SCAMBIO CON LA GERMANIA: E
ORA... LA SECONDA PUNTATA!
 Finalmente
il momento che tutti aspettavamo è arrivato: i tedeschi sono
arrivati a Milano martedì 25 aprile. Non so dirvi come sia
stato il loro arrivo perchè quel pomeriggio ero a casa, non
sono andata in stazione, che voglia, troppo sbattimento… tanto
non avevo nessun tedesco a casa!
Giunta a scuola il mercoledì mattina, vedo per il corridoio
della mensa una mandria di quindici tedeschi; li dovevate vedere:
sbracciati, biondi, alti (ma fortunatamente non tutti!) e che parlavano
stra veloce quel tedesco che io sto cercando di imparare da tre
anni.
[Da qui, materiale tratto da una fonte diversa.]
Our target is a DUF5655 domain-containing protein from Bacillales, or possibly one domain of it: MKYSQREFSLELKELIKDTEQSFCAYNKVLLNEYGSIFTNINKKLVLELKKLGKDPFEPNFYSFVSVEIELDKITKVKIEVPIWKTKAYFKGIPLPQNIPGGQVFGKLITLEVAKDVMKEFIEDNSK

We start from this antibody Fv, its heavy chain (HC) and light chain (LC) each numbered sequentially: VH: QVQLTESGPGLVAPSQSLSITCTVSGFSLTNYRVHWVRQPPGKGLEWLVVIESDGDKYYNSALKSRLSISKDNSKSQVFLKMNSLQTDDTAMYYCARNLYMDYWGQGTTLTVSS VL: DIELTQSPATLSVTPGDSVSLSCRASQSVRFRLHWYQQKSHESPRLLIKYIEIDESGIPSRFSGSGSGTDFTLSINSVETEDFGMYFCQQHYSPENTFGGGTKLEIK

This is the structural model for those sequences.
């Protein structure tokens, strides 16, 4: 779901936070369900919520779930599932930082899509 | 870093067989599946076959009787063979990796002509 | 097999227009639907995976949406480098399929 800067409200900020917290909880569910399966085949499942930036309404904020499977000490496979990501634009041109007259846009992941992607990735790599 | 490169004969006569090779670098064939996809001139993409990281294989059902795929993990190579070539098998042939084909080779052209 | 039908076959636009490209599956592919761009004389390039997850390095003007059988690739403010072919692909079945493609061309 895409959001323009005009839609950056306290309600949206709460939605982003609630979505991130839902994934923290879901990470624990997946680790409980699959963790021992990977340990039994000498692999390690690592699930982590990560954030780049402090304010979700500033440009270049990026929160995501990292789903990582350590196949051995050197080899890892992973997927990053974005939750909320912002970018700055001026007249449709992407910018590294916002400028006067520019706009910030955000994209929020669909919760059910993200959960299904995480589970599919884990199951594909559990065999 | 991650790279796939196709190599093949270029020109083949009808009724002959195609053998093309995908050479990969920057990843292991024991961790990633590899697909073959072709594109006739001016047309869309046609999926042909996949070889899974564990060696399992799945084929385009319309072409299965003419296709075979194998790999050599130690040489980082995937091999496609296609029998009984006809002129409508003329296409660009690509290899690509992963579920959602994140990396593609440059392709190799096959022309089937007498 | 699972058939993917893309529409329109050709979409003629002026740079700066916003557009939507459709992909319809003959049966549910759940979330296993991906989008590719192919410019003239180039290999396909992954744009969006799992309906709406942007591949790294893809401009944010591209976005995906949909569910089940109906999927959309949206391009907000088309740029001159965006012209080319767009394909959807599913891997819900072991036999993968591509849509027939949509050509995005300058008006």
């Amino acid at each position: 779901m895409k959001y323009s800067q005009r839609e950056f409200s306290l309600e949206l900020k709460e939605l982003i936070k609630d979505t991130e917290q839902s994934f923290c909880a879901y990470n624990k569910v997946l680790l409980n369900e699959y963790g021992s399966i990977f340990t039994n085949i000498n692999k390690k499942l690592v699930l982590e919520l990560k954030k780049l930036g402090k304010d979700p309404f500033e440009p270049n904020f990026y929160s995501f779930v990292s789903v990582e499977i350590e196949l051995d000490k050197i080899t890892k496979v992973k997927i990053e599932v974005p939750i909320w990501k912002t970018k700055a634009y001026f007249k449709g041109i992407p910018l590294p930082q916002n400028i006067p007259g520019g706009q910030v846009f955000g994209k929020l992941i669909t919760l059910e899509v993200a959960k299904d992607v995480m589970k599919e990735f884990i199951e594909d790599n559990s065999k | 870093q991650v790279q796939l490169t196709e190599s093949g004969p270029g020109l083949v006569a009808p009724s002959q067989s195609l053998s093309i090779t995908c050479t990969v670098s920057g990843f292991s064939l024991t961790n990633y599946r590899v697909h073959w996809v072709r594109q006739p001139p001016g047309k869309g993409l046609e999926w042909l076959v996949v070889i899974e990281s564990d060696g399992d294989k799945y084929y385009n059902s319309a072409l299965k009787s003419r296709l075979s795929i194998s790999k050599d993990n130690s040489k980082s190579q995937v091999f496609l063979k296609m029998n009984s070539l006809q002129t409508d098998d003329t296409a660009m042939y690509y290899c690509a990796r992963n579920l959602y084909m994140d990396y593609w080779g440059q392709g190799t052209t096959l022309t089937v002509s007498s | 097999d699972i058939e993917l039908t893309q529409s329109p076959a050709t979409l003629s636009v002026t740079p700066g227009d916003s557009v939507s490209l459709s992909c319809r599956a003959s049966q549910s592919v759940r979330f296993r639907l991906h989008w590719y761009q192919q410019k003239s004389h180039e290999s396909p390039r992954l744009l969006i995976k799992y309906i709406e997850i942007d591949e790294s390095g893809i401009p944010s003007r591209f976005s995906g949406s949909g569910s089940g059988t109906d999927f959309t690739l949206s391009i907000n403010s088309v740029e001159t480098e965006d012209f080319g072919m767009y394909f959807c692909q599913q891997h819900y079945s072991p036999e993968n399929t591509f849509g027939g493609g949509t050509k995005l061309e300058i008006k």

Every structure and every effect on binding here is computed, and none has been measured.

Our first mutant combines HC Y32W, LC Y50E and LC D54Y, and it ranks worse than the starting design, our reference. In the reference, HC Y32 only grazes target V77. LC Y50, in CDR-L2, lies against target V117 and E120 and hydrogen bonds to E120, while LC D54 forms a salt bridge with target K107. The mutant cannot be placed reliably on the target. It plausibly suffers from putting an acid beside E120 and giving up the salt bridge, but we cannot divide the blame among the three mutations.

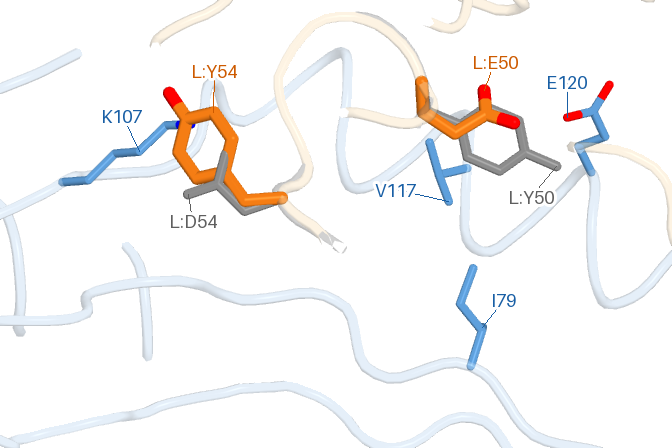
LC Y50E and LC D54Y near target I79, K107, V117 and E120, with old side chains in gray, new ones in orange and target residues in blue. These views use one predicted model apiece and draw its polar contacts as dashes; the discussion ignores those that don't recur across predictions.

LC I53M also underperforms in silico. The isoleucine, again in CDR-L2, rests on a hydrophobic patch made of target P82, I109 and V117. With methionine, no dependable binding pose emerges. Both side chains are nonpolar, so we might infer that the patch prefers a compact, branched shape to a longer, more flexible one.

A quel punto mi sono resa conto che ce ne vorranno ancora
tanti!! 
Va beh, dopo la presentazione, c'è stato il momento da me
più atteso: la colazione, c'era tanta di quella roba, me
la sarei mangiata tutta!
Ma come sempre c'è prima la carezza e poi lo schiaffo! Volete
sapere perchè? Eccovi accontentati: non abbiamo fatto altro
che camminare per Milano, e visita questo e visita quello, non sentivo
più i piedi, mi facevano di un male! E tutto questo fino
a pomeriggio inoltrato. Voi penserete: ”Ma sì, fa bene
camminare un po’, di cosa si lamenta?!”, ma vi blocco
subito, perchè è stato così anche il giovedì,
non ti sedere, stai attenta, non ti lamentare, ma avevo tutte le
ragioni per lamentarmi perchè anche ogni sera eravamo fuori!
 Ma
il bello deve ancora venire, non è finita qui! Pronti?! Il
venerdì abbiamo avuto per ben tre ore diritto, con produzione
di cartelloni, il tutto in inglese... il massimo dello strazio!!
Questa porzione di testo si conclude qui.